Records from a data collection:
........

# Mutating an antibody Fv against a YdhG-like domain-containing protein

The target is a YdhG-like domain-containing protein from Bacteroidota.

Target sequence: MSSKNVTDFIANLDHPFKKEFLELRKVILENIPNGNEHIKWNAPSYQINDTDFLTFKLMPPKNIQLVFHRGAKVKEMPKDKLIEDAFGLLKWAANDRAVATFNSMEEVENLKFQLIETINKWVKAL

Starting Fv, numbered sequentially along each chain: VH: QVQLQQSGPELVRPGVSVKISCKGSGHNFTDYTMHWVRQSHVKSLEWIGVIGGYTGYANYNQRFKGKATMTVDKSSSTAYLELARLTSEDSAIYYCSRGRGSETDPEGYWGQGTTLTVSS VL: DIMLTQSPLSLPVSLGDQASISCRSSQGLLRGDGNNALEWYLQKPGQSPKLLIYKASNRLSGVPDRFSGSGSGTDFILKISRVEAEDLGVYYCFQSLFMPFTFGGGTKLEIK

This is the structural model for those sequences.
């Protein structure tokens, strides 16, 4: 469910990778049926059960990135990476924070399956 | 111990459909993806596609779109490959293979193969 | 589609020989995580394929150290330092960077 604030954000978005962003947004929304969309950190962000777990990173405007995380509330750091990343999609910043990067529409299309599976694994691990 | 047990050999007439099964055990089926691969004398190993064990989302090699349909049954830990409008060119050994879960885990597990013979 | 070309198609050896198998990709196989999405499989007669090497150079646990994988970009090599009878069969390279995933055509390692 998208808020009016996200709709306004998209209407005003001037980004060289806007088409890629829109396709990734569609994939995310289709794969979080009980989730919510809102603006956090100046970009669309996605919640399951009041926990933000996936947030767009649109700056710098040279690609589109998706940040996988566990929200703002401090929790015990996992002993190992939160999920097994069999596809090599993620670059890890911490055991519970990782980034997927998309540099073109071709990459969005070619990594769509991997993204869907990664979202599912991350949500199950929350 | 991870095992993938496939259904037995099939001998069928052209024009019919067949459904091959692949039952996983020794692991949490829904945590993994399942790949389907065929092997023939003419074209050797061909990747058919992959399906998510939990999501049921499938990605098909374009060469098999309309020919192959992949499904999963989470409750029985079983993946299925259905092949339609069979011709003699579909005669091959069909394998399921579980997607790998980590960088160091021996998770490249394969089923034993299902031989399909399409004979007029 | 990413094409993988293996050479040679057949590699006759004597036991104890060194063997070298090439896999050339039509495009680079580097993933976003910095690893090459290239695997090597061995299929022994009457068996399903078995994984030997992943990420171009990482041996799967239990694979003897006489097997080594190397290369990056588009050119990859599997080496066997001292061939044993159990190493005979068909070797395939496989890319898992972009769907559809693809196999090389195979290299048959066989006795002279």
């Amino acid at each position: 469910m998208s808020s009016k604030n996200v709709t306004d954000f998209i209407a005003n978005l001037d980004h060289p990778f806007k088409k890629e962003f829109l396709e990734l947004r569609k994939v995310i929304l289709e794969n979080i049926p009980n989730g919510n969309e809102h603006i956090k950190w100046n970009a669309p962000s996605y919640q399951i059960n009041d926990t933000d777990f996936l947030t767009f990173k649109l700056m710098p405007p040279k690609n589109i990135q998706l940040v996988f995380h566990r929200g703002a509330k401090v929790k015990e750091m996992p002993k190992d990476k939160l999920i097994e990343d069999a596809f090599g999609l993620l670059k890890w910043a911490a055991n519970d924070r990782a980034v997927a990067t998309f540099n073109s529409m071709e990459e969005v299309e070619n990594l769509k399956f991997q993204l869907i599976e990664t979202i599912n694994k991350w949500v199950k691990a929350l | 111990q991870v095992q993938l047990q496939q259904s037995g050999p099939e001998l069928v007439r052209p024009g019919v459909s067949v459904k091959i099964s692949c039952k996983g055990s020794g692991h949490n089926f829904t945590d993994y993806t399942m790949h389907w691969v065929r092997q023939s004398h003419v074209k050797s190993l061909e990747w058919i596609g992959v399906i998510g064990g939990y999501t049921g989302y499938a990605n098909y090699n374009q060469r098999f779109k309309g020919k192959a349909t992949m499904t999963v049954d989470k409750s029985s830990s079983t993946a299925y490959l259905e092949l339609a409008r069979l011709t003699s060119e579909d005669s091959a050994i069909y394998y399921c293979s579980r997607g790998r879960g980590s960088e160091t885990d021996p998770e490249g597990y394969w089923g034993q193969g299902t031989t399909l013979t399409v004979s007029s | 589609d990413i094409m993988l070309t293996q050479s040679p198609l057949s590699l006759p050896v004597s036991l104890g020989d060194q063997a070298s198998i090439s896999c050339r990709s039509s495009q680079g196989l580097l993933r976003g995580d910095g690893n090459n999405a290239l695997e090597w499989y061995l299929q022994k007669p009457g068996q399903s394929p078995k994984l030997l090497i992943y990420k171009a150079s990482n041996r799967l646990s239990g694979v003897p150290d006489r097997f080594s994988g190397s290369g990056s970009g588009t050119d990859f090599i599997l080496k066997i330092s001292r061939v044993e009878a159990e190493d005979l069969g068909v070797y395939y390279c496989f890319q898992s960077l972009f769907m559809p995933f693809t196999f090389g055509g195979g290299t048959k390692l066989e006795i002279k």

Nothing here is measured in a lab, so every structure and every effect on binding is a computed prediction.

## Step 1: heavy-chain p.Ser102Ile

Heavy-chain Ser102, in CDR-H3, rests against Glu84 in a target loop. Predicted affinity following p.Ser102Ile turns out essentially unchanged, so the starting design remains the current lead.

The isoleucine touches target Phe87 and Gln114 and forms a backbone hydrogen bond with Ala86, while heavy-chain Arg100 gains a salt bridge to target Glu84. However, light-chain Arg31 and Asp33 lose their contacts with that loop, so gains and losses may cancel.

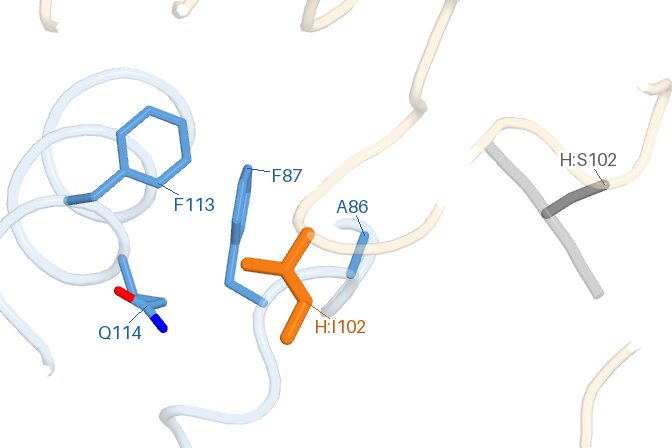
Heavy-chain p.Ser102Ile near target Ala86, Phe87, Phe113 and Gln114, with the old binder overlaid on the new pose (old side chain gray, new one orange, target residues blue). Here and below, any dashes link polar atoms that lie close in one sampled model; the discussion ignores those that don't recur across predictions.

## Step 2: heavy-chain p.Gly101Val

........

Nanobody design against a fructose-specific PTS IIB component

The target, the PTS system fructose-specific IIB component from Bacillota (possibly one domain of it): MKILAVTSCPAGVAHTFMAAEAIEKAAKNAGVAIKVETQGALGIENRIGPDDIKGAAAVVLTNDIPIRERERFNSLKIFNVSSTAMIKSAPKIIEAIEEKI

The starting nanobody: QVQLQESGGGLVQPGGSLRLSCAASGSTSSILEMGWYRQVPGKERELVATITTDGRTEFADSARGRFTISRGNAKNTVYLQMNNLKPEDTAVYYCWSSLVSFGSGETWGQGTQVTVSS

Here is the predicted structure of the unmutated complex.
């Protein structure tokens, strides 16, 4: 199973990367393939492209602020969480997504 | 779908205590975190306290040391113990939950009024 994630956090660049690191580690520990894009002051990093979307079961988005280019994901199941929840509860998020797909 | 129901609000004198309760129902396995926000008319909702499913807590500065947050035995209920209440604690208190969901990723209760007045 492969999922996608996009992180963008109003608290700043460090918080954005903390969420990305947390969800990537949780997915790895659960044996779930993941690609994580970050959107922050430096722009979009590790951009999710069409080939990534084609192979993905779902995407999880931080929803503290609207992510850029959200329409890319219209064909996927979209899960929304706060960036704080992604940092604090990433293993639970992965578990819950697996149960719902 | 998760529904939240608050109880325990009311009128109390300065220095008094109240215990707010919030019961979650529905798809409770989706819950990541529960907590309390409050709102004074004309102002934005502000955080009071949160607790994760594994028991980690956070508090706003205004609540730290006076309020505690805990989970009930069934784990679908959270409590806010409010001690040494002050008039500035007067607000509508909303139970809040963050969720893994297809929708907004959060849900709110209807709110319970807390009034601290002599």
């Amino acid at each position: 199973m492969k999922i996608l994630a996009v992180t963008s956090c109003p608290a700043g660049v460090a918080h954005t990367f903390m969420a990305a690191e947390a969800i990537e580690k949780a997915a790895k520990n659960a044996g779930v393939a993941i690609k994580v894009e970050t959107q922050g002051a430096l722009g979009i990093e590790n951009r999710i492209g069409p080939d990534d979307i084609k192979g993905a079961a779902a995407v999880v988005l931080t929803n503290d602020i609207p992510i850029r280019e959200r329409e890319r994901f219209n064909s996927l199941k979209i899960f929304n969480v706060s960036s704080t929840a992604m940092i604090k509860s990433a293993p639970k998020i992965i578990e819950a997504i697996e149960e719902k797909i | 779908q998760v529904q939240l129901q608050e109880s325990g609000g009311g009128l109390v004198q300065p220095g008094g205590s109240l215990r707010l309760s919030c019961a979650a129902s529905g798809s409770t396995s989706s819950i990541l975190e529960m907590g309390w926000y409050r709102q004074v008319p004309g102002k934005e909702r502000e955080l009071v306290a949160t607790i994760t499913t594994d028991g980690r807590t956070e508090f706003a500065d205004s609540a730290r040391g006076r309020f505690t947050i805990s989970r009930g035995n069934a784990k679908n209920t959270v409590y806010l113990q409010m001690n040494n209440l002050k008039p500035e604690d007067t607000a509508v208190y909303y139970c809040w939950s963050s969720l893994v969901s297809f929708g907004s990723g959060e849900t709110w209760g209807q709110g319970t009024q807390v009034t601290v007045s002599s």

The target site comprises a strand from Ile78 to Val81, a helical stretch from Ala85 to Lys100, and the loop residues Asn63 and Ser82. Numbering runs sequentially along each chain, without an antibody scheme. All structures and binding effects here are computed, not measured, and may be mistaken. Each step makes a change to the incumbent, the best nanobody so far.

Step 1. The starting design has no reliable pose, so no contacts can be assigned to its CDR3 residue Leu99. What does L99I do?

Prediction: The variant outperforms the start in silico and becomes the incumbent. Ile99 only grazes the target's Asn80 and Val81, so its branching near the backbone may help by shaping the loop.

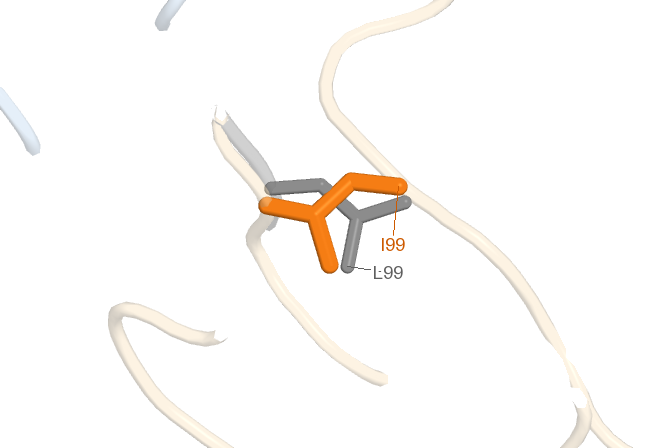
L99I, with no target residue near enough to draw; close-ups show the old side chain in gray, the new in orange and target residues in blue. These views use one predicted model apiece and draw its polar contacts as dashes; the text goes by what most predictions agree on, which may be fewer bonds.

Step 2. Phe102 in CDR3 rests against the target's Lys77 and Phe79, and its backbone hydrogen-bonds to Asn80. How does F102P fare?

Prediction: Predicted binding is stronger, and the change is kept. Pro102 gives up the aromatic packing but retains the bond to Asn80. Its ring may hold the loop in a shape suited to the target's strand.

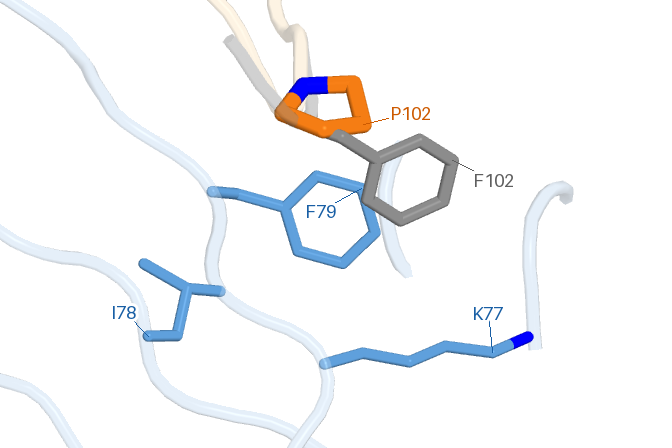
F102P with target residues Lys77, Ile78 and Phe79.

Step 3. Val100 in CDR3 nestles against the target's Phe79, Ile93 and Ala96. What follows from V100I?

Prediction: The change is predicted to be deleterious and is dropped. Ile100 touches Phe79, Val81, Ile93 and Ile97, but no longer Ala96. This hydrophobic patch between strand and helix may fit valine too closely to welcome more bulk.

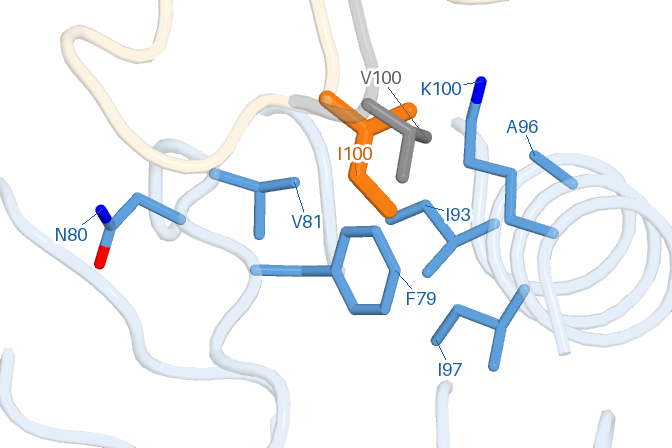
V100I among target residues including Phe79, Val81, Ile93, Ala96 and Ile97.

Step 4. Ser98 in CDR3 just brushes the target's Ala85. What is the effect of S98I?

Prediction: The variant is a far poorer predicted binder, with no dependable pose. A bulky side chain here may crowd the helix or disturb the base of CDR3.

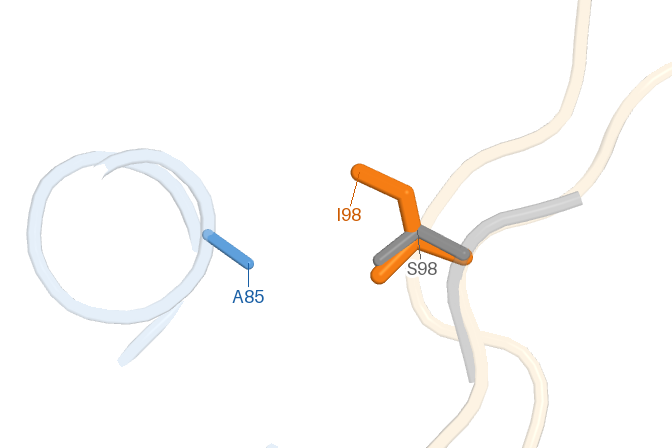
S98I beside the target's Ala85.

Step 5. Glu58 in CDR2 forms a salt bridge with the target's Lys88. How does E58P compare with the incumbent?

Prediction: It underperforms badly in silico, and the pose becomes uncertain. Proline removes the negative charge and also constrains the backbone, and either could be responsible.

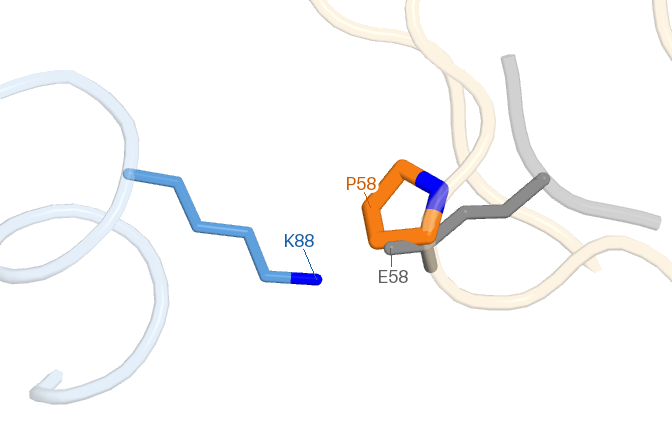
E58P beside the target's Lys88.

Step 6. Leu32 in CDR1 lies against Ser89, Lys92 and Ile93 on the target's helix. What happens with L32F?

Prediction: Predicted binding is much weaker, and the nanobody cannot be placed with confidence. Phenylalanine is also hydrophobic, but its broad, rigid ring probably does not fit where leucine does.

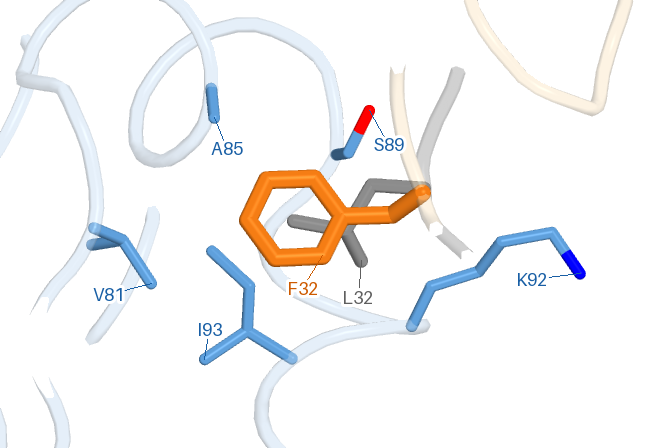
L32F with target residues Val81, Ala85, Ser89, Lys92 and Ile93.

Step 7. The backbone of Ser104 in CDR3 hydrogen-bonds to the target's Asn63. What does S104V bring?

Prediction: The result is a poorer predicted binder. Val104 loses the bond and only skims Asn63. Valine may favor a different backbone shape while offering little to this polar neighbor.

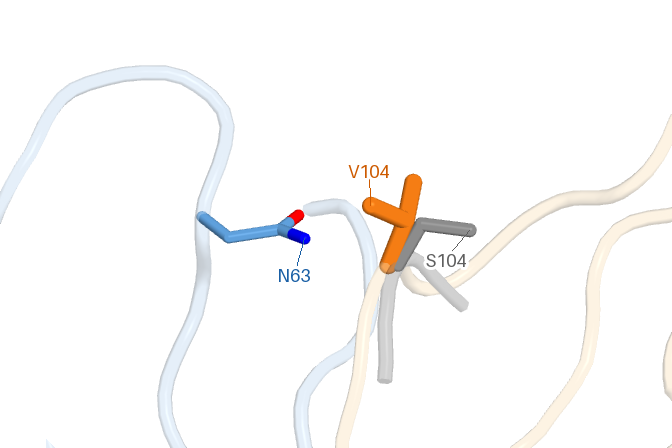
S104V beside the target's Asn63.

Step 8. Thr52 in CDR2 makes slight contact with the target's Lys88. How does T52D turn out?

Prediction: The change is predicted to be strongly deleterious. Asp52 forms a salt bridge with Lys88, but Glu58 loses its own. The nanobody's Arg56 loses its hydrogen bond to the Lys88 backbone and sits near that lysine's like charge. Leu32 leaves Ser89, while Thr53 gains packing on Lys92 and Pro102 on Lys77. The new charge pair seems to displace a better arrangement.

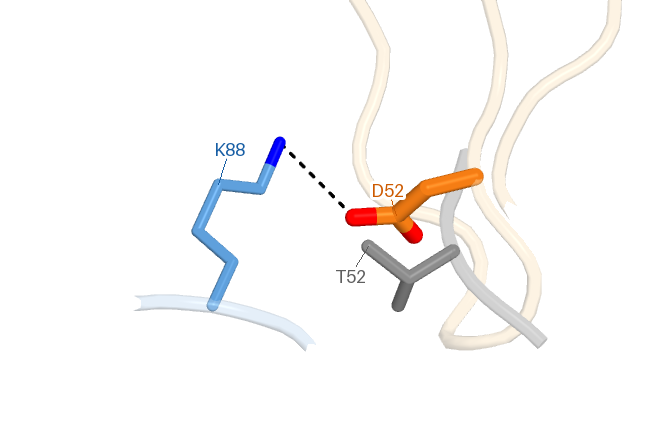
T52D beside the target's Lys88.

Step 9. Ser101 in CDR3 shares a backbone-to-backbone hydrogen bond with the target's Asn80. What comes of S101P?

........

> _Task to carry out_: Precisely those lines above that run from the line with "Prediction: The change is predicted to be strongly" up to and including the line with "Step 9. Ser101" are to be set down, with the pictures omitted.

> _Exercise result_:
Prediction: The change is predicted to be strongly deleterious. Asp52 forms a salt bridge with Lys88, but Glu58 loses its own. The nanobody's Arg56 loses its hydrogen bond to the Lys88 backbone and sits near that lysine's like charge. Leu32 leaves Ser89, while Thr53 gains packing on Lys92 and Pro102 on Lys77. The new charge pair seems to displace a better arrangement.

T52D beside the target's Lys88.

Step 9. Ser101 in CDR3 shares a backbone-to-backbone hydrogen bond with the target's Asn80. What comes of S101P?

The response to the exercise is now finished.